Beit Jala

Grieving alone and together: Memorial Day Ceremony in Israel

A part of me wants to embrace Israel’s Memorial Day and Independence Day wholeheartedly… After all, the narrative of Jewish freedom through self-defense has a basis in reality. After all, my family has dear ones who have fallen in uniform.

And yes, I do feel the “never again” toward killing and pillaging made possible by statelessness… and the “never again” toward attack from all sides.

But what about the Palestinians? Being stripped, killed, and encircled applies to them in another way. While not equating, I can certainly compare where it’s due.

And so, given my unease about how the two holidays may be used wrongly or without proper nuance, I felt drawn by the Israeli-Palestinian Memorial Day Ceremony by Combatants for Peace.

The event was a powerful assortment of speech, music, and video. It was uplifting to be part of an audience of thousands in Israel who chose to attend a memorial ceremony grieving and wishing peace for both “sides.”

“Sides” is a funny word to use, as the ceremony traveled untold miles in weaving us together. Truly, hats off to the brave people who participated in the program. They chose to attach their name and face to the “enemy” even while many in their own community would never forgive them for it.

Hats off to those who had the vision to connect all of us in the Holy Land. First, we saw footage from Beit Jala of two young men, Israeli and Palestinian. The Israeli man’s presence there seemed to shout, Yes, we Israelis can come here! It’s not as scary as you think! And the Palestinian man seemed to exclaim, We exist right here! Through this video beamed into Tel Aviv from the West Bank, I am looking at you all straight in the eye to tell you of my desire for peace.

Then later, footage from Gaza — of men, women, and children one after another wishing peace for both themselves and Israelis. It was something indescribable, a power that just sweeps one up, to see these people who still live in the human and infrastructural destruction wrought only last July. We killed hundreds of your innocents and set your community back decades, but you can still send us an unadulterated call for peace?

In these times of deep polarization, it is incredible that these eight or so individuals beamed themselves into Tel Aviv from Gaza like that. I don’t care if the people in this footage were cherry-picked or found only after countless pleas to film. They exist nonetheless. They’re right there in Gaza.

To avoid another war, we must continually replicate the ceremony’s technique: to focus on good people on the other side and never let go. Humanize them and never yield…
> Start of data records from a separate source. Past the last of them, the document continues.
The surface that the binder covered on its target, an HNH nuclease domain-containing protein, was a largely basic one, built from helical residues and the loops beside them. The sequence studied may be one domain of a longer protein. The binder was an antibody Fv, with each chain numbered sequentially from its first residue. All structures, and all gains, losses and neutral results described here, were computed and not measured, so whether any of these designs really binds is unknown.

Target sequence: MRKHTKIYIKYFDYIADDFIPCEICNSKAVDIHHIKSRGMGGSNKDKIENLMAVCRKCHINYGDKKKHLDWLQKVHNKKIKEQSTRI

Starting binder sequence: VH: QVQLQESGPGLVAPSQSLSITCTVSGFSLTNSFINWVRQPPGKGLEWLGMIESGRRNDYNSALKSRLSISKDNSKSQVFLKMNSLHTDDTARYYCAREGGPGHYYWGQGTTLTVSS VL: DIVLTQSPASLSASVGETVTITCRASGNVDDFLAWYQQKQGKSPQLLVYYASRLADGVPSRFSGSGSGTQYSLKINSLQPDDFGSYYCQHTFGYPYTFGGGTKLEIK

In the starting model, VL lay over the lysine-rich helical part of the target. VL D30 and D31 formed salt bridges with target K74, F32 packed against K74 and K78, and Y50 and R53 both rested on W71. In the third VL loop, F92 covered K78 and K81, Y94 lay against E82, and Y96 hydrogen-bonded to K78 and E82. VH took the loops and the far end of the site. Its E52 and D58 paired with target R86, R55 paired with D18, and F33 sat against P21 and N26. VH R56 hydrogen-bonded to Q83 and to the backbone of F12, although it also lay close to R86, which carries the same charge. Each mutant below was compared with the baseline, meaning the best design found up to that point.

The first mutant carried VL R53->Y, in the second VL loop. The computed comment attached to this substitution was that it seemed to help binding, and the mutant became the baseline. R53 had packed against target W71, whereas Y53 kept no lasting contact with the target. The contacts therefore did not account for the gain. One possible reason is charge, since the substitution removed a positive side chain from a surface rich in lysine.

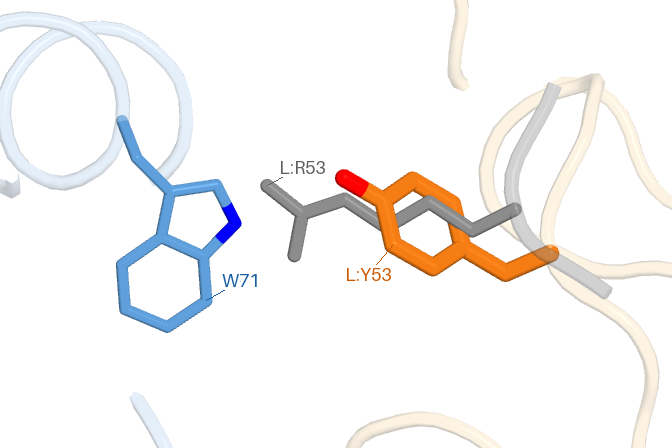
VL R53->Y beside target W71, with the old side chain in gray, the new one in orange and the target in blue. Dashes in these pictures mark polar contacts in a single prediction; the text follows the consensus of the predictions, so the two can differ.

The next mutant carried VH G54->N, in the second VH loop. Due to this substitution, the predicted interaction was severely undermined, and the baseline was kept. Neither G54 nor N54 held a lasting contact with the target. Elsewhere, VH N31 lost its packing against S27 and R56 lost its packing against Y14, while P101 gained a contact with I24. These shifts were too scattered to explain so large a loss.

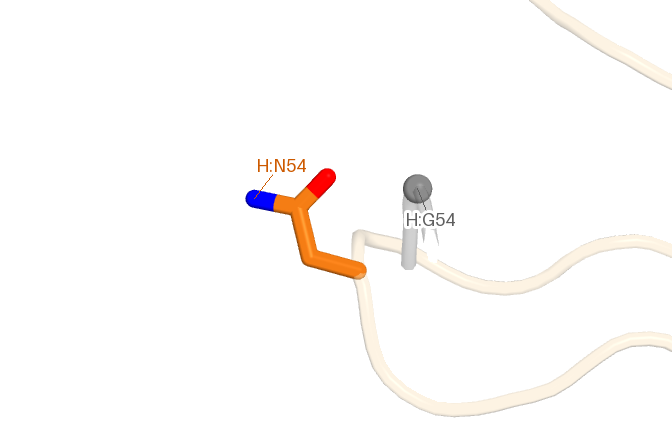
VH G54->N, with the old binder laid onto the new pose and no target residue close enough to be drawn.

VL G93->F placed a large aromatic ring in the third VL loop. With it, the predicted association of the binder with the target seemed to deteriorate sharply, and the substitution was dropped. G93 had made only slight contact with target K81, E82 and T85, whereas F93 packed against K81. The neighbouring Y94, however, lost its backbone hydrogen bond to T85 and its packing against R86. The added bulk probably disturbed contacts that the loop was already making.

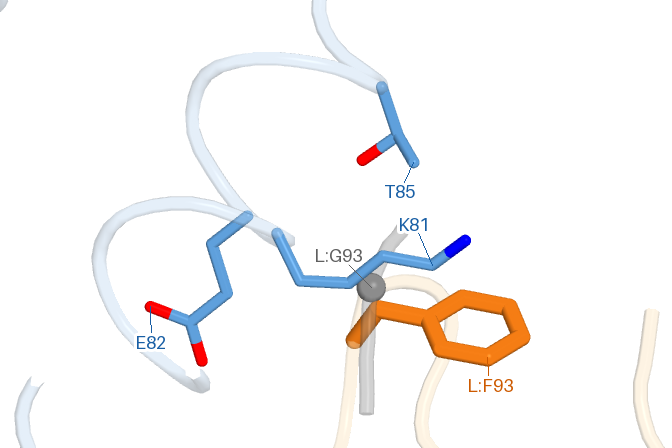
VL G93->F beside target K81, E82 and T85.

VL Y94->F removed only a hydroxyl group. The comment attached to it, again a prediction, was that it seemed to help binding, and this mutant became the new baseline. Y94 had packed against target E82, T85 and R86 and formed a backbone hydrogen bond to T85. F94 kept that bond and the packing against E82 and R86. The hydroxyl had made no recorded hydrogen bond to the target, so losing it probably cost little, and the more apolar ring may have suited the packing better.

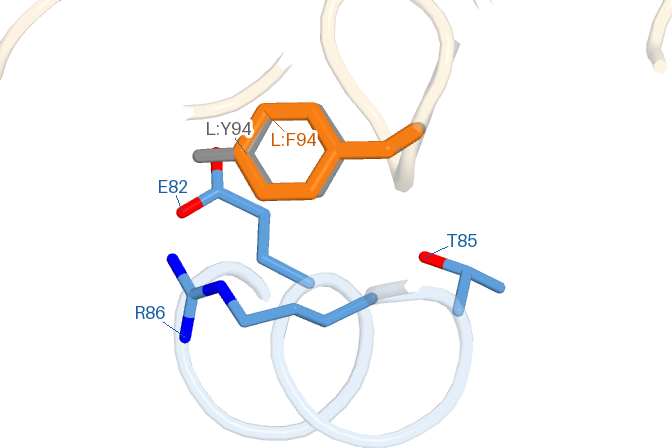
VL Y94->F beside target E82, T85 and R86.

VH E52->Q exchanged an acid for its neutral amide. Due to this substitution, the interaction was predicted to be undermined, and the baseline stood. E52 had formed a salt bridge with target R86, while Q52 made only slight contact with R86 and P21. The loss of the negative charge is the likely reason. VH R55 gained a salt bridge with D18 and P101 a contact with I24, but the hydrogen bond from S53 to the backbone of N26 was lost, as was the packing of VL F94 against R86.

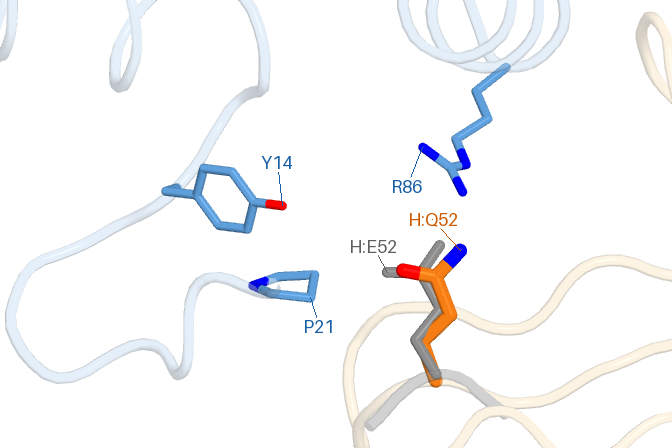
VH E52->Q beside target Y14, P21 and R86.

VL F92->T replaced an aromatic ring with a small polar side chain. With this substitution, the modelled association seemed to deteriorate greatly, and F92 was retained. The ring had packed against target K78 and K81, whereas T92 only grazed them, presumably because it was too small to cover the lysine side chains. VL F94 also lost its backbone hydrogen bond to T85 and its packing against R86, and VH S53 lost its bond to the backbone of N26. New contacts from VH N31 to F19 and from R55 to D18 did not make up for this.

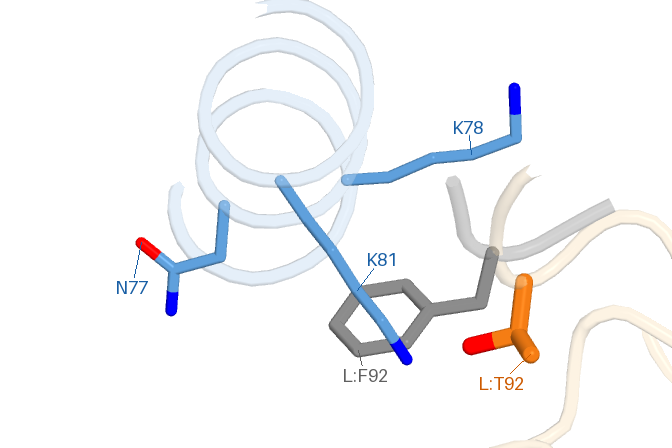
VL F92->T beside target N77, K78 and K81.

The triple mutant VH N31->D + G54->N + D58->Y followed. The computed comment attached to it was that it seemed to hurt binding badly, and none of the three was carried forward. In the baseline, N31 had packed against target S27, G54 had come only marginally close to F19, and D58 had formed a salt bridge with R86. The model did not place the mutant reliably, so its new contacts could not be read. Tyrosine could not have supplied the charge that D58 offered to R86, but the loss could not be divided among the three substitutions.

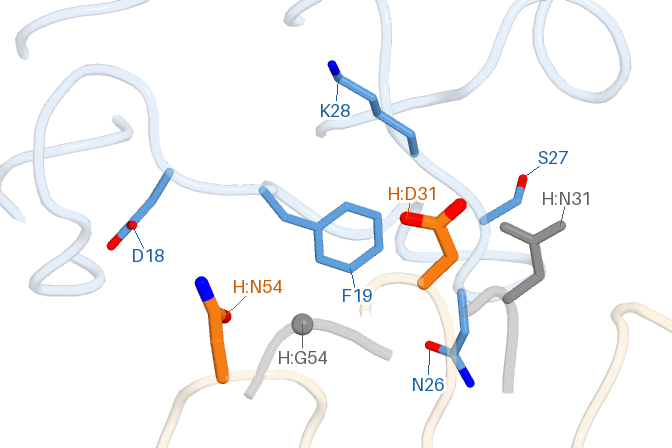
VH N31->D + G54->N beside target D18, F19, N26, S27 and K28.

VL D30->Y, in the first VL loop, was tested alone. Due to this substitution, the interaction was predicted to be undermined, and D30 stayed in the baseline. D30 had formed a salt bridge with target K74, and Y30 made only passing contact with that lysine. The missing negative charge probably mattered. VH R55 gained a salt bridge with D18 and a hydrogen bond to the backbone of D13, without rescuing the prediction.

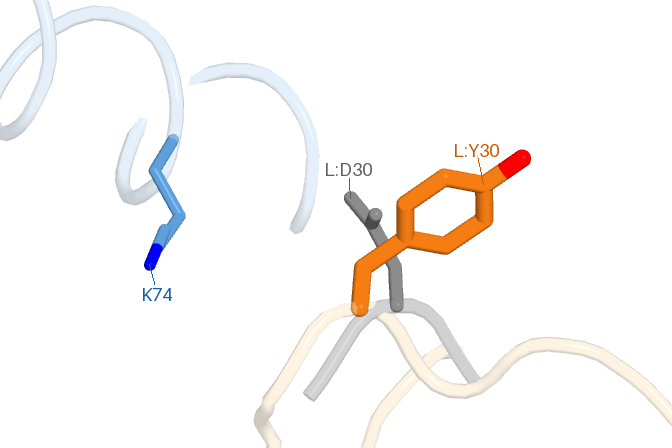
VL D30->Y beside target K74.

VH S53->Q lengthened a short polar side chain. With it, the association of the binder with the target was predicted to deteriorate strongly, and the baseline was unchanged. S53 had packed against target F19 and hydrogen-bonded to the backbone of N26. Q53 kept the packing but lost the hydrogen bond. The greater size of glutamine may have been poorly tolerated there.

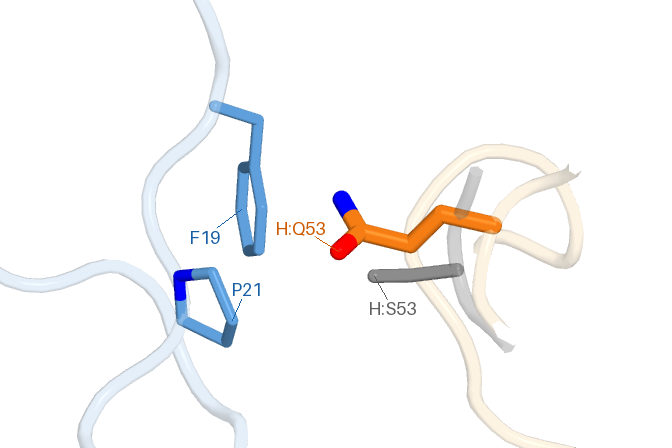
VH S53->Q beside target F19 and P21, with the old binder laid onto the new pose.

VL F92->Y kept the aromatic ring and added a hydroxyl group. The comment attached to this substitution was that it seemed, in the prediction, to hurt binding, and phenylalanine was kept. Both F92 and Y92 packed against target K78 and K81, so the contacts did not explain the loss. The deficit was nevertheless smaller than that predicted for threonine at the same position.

The next morning, the sirens called for Israel to grind to a halt. I overlooked a street in Tel Aviv from a balcony. I saw someone standing still on another balcony. A waitress and guests, stopped mid-order. A braked car, with the driver stepped out. A young guy under a tree, my age.

When the sirens finally ended, an old man who was standing still took a little while longer to emerge from his thoughts. He was likely many leagues deep, through the wars of ’48, ’67, ’73… on and on. And perhaps mourning, too, the rubble and dead of Gaza 2014.